Opere che combinano il suo sentire religioso proveniente dagli studi classici, da un confronto con la storia che le ha iniettato una concezione epifanica e catartica dell’arte, dove la gioia del demiurgo, dell’artifex, si mescola con le suggestioni di Andy Warhol, l’impero hollywoodiano e la pubblicità, generando un’arte paradossale: la pastosa e calda atmosfera di Delacroix che si scontra con la dimensione psichedelica del web.
È questa la dimensione pop dei quadri di Melanie Francesca: il gusto per corpi che sembrano ritagliati al computer, per sfondi esplosivi, il contrasto dei colori netti.

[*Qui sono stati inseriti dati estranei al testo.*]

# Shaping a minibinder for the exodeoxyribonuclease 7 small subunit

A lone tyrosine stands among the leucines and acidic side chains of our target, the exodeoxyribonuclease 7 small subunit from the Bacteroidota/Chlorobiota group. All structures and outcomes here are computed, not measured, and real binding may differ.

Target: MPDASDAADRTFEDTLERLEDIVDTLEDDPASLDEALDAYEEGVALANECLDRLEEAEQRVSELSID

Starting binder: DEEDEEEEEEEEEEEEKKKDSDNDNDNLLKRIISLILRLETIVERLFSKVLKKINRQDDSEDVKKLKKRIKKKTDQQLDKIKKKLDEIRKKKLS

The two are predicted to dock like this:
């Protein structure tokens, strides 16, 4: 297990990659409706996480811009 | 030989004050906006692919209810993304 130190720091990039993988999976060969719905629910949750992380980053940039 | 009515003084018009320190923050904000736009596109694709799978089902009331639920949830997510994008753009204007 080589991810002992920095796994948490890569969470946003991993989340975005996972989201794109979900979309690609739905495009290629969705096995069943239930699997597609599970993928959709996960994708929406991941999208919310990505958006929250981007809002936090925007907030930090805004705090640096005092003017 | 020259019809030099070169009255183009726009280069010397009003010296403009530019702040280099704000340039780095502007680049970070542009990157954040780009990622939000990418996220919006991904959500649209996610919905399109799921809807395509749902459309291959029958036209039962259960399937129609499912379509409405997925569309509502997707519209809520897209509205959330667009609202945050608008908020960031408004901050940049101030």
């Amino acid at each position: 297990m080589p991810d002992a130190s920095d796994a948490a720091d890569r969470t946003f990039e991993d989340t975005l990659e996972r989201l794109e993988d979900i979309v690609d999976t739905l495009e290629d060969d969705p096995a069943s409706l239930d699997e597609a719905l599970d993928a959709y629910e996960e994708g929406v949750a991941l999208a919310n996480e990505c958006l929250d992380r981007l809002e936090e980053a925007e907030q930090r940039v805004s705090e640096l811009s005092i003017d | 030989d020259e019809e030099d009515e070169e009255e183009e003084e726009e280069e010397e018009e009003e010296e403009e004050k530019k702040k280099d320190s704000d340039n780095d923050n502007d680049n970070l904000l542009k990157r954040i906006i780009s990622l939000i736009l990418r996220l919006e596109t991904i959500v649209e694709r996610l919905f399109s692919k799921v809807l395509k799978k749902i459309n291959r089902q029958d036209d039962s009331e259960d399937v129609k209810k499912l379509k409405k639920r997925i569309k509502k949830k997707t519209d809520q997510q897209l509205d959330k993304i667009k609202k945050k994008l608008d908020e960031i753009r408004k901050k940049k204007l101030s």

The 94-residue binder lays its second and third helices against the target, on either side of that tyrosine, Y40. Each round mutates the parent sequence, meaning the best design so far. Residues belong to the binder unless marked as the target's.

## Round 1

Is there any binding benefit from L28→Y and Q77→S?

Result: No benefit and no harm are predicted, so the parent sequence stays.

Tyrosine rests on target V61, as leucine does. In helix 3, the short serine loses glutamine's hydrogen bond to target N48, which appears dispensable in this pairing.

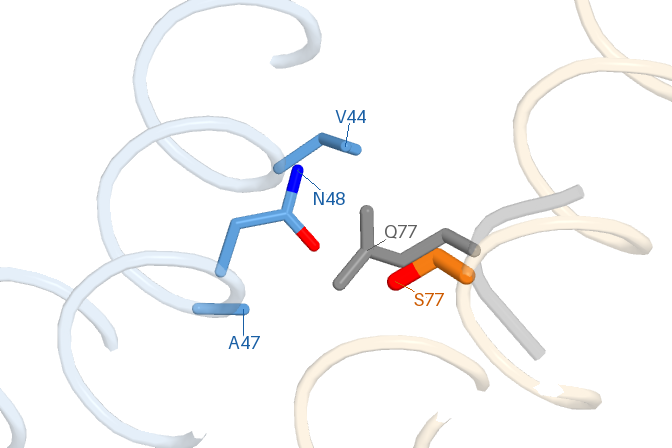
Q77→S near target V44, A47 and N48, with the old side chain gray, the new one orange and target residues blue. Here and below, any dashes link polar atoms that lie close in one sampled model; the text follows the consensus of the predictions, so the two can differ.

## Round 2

Le pennellate che percorrono metrature di tela, in un mito adamitico passato nel filtro della sensibilità contemporanea, galleggiando verso quel mitico altrove in cui manifestare la monumentale assolutezza del proprio essere.
Anche il Professor Francesco Alberoni ha scritto un testo critico per Melanie Francesca dichiarando: “Nella sua attività artistica sposa con notevole talento gli stilemi del disegno e dell’incisione, memoria dei Maestri nordici come Dürer, alla potenza della modernità, rappresentata da lightbox e arte “esperienziale”. Dai libri, alle poesie, alle opere, l’arte di Melanie Francesca è un incalzante invito a godersi l’esperienza e le mille sfaccettature e sfumature che il mondo, oggi come un tempo, può offrirci.”
Melanie Francesca è una promettente artista contemporanea. I suoi dipinti sono stati esposti in Europa e Medio Oriente, ricordiamo la personale alla galleria Cortina a Milano nel 2005 e la collettiva con il gruppo di Figuration Critique, Grand Palais, a Parigi. A Dubai ed Abu-Dhabi è stata presente nel 2005 con una personale patrocinata dallo sceicco Nahayan Mabarak al Nahayan, Ministro della Cultura degli Emirati Arabi Uniti.
Sempre sotto il suo patrocinio, nel 2015 ha avuto luogo l’esposizione THE BOX nella galleria Pro-art a Dubai, a cui sono seguite le partecipazioni ad art Dubai nel 2016 con un'istallazione pubblica a DIFC e la personale alla galleria Cap Kuwait, in Kuwait, nel 2017.